• Problem to solve: Produce word for word the lines of the data below running from the one that has "The binder had" to the one that has "## Trial 1: Leu9Gly, Ala59Ile, Leu63Val", inclusive, and no others.

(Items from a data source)
* * * * * * *
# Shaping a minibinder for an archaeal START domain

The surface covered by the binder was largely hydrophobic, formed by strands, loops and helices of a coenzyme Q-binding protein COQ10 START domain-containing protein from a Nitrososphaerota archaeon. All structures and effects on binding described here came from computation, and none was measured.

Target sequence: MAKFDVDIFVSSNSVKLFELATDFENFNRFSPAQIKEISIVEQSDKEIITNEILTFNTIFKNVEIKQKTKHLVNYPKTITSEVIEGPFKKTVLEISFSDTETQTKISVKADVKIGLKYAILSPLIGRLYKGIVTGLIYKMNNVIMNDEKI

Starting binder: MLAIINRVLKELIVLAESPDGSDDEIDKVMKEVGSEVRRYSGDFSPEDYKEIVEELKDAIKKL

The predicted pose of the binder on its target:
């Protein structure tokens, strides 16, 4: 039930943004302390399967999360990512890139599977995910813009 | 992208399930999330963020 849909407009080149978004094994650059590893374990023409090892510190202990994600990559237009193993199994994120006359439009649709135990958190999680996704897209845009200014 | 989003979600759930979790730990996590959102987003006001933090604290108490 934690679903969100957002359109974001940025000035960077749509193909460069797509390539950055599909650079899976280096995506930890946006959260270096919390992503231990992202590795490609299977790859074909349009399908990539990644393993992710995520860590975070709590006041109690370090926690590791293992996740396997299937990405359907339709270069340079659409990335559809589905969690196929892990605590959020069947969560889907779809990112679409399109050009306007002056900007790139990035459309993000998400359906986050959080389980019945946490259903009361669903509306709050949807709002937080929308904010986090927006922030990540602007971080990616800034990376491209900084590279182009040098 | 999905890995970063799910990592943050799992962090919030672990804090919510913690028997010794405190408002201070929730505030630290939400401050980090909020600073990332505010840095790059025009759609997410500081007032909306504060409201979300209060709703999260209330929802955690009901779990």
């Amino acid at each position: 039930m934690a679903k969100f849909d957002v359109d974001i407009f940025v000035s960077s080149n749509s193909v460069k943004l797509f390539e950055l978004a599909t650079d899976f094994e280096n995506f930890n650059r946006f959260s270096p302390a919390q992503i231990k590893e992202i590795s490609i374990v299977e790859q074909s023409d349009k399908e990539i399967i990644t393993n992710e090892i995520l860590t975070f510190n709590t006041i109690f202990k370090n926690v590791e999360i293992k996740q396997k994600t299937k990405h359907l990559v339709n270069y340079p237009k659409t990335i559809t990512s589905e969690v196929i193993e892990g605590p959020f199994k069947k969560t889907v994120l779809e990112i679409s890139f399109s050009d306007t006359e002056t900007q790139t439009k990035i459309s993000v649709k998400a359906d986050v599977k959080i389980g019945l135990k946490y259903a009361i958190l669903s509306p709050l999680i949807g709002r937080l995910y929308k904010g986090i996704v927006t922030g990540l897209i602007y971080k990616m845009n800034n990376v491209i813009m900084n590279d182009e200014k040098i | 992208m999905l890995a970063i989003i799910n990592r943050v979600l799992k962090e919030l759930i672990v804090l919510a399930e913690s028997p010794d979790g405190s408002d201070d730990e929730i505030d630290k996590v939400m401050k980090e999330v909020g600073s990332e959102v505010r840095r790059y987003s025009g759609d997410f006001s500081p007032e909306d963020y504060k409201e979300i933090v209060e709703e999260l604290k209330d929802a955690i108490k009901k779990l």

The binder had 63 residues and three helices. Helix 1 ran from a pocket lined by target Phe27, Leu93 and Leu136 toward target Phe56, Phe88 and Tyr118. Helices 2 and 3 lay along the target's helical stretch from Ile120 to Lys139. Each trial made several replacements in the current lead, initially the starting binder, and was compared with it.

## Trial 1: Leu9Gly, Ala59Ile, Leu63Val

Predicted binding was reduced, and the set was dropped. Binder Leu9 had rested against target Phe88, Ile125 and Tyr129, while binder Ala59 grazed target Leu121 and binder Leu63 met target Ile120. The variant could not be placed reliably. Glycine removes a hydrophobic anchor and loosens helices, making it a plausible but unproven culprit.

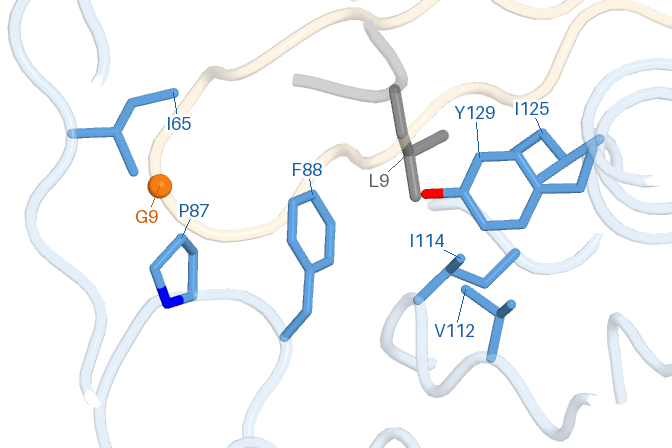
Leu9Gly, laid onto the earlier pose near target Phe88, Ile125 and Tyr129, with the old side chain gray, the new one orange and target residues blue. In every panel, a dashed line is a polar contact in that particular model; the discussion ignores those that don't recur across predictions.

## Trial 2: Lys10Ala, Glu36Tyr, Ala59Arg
* * * * * * *
• Response to the exercise:
The binder had 63 residues and three helices. Helix 1 ran from a pocket lined by target Phe27, Leu93 and Leu136 toward target Phe56, Phe88 and Tyr118. Helices 2 and 3 lay along the target's helical stretch from Ile120 to Lys139. Each trial made several replacements in the current lead, initially the starting binder, and was compared with it.

## Trial 1: Leu9Gly, Ala59Ile, Leu63Val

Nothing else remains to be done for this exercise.